La transición de la forma unicelular de levadura al crecimiento filamentoso es
primordial para la virulencia de Candida albicans. (Castrillón et al., 2005).
2.4.5. 4. Producción de enzimas hidrolíticas.
El género Candida produce toxinas asesinas, anafilatoxinas, proteasas, fosfolipasas,
lipasas, hidrolasas extracelulares y nitrosaminas (Liébana Ureña, 2002)

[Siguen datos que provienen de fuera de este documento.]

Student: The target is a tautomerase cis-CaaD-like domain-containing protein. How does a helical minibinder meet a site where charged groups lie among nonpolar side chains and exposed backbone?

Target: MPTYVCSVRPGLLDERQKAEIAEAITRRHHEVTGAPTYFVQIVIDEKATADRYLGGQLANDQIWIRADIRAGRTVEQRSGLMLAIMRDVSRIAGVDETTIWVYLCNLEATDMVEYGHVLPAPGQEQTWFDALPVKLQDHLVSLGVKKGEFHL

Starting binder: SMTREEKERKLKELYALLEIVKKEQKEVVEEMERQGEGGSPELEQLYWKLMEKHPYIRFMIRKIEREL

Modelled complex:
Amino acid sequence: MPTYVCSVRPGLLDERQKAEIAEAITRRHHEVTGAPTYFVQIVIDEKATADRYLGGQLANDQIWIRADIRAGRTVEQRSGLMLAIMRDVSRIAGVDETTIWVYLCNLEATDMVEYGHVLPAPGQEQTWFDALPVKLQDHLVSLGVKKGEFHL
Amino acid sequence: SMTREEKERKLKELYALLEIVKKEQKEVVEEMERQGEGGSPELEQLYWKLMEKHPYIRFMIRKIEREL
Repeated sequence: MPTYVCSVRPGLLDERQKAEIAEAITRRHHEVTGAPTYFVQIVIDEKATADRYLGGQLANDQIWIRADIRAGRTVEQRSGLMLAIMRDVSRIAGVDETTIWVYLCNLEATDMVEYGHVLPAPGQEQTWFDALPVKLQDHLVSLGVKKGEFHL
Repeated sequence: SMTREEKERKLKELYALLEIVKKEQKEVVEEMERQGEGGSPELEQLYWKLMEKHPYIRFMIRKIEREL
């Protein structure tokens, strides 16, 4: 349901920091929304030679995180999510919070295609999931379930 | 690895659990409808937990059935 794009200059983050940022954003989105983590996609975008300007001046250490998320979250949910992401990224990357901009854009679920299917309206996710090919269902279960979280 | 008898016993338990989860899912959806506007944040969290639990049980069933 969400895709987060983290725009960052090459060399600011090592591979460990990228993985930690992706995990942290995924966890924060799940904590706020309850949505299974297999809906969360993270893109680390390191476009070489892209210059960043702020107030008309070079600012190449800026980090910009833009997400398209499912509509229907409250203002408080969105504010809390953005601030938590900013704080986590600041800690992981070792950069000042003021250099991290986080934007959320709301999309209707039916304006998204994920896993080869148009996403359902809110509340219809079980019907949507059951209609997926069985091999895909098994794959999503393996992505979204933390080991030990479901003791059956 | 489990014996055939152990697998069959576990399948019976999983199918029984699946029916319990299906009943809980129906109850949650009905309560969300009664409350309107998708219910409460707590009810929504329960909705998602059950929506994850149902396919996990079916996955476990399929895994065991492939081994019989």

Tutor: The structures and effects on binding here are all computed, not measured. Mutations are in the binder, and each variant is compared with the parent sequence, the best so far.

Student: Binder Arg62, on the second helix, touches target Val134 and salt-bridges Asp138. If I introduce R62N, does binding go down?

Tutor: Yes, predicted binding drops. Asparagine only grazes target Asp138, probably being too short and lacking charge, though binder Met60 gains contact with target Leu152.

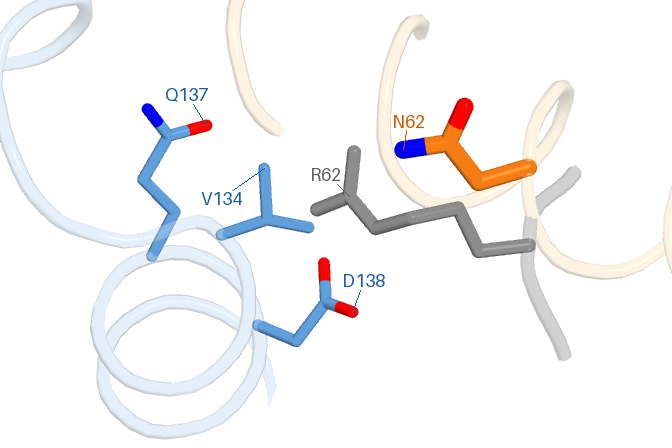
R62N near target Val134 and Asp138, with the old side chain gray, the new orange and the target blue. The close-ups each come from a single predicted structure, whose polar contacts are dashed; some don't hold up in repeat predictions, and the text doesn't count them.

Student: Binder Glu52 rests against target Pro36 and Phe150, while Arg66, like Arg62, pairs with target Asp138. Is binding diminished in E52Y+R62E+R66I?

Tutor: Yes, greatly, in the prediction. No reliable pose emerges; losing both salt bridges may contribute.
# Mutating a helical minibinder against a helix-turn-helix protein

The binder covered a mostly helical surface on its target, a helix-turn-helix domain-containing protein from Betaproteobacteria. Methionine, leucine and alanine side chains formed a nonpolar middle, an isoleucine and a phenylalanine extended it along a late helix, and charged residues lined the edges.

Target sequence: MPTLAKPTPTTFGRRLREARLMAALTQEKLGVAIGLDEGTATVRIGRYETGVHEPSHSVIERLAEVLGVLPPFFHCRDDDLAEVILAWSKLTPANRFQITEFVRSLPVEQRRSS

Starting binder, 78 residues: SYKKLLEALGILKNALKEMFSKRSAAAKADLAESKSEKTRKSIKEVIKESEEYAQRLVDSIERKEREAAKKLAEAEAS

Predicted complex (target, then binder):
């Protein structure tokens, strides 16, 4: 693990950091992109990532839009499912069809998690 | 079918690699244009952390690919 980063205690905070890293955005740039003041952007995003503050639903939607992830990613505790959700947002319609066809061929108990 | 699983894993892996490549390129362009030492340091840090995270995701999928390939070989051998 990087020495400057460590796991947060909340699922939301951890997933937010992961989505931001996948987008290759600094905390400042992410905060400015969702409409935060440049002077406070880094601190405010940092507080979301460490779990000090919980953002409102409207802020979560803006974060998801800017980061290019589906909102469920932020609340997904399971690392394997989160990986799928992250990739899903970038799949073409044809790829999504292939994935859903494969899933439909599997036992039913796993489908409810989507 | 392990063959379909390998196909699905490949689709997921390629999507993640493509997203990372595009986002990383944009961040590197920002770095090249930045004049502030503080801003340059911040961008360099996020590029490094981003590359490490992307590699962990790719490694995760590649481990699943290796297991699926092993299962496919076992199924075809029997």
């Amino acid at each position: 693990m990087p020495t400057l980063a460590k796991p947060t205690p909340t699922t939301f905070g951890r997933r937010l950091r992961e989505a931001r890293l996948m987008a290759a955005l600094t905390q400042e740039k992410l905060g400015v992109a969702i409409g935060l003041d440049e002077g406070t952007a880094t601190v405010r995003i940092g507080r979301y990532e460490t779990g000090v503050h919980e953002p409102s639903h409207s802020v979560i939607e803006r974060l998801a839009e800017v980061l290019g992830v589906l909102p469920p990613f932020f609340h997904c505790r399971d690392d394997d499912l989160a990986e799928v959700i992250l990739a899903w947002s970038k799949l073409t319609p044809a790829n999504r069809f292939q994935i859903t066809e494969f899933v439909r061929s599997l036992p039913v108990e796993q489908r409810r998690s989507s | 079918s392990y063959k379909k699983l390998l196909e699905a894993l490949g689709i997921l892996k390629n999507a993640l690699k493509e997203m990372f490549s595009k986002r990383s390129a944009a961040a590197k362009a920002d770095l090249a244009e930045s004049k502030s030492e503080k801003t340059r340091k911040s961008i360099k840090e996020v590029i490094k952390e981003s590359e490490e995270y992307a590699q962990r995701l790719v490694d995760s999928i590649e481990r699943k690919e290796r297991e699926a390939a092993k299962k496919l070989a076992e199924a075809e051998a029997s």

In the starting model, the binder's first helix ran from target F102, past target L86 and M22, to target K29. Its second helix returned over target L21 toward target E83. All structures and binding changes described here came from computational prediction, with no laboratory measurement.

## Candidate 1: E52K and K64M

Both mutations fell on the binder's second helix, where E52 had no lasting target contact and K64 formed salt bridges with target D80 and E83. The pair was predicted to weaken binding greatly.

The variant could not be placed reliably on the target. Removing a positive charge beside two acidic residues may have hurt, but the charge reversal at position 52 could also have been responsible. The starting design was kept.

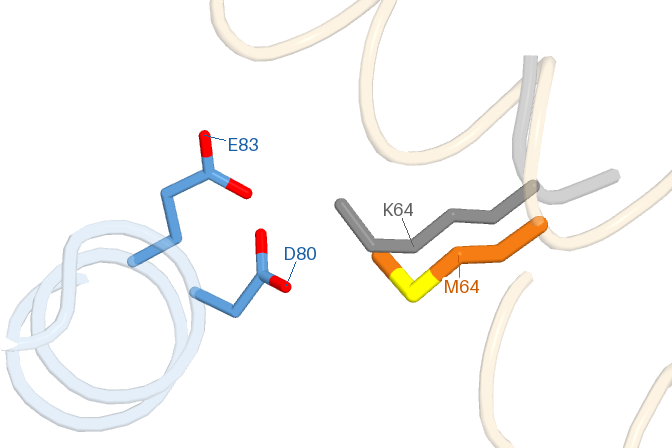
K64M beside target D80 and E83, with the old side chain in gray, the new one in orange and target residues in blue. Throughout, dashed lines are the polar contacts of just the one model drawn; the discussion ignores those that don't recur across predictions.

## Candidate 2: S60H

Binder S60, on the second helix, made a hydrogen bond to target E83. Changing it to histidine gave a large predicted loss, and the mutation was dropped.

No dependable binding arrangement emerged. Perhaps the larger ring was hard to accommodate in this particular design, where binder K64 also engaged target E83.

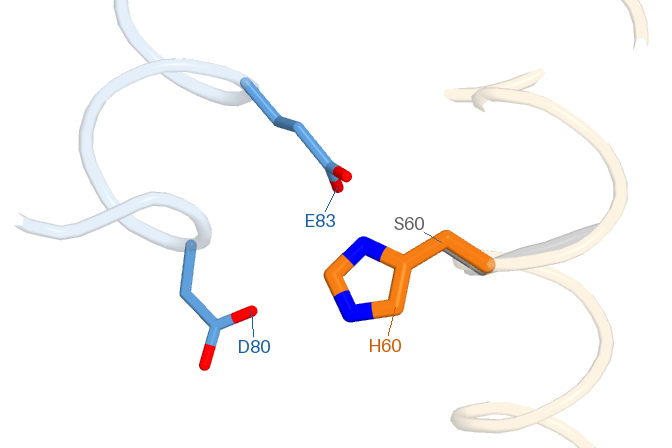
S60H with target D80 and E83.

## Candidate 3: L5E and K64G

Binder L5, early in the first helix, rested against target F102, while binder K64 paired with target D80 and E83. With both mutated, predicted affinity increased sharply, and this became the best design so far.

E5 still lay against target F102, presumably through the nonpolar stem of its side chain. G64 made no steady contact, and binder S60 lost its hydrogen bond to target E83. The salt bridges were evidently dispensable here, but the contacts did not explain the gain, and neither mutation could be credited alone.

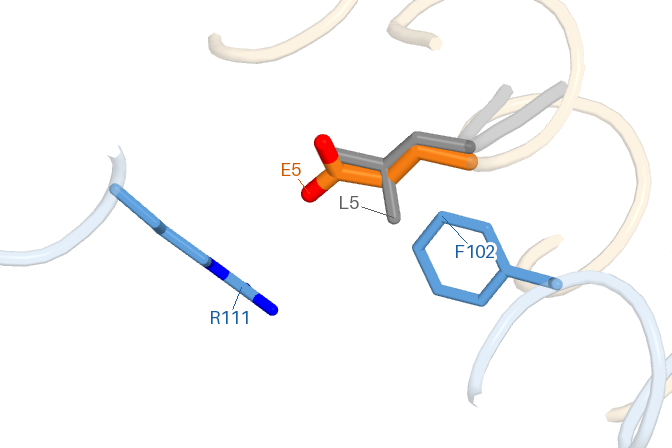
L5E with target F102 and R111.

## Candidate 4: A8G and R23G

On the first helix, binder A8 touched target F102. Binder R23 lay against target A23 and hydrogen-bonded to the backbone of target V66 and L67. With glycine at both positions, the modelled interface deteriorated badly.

Los factores de virulencia en Candida albicans están regulados por genes que se
manifiestan en un número determinado y en un momento determinado y que establecen
la virulencia: gen de la hexosamida (HEDA), genes de proteinasa aspárticas (SAP1,
SAP2, SAP3, SAP4), genes para favorecer la adhesión (INT1) y gen para desarrollar
tubos germinales.(Papone, 2006)
2.4.6. Resistencia de Candida albicans
La resistencia microbiana sucede cuando la eficacia de una sustancia química o un
fármaco presenta una respuesta deficiente o nula en contra de un microorganismo
causante de la enfermedad en el paciente (Liébana Ureña, 2002)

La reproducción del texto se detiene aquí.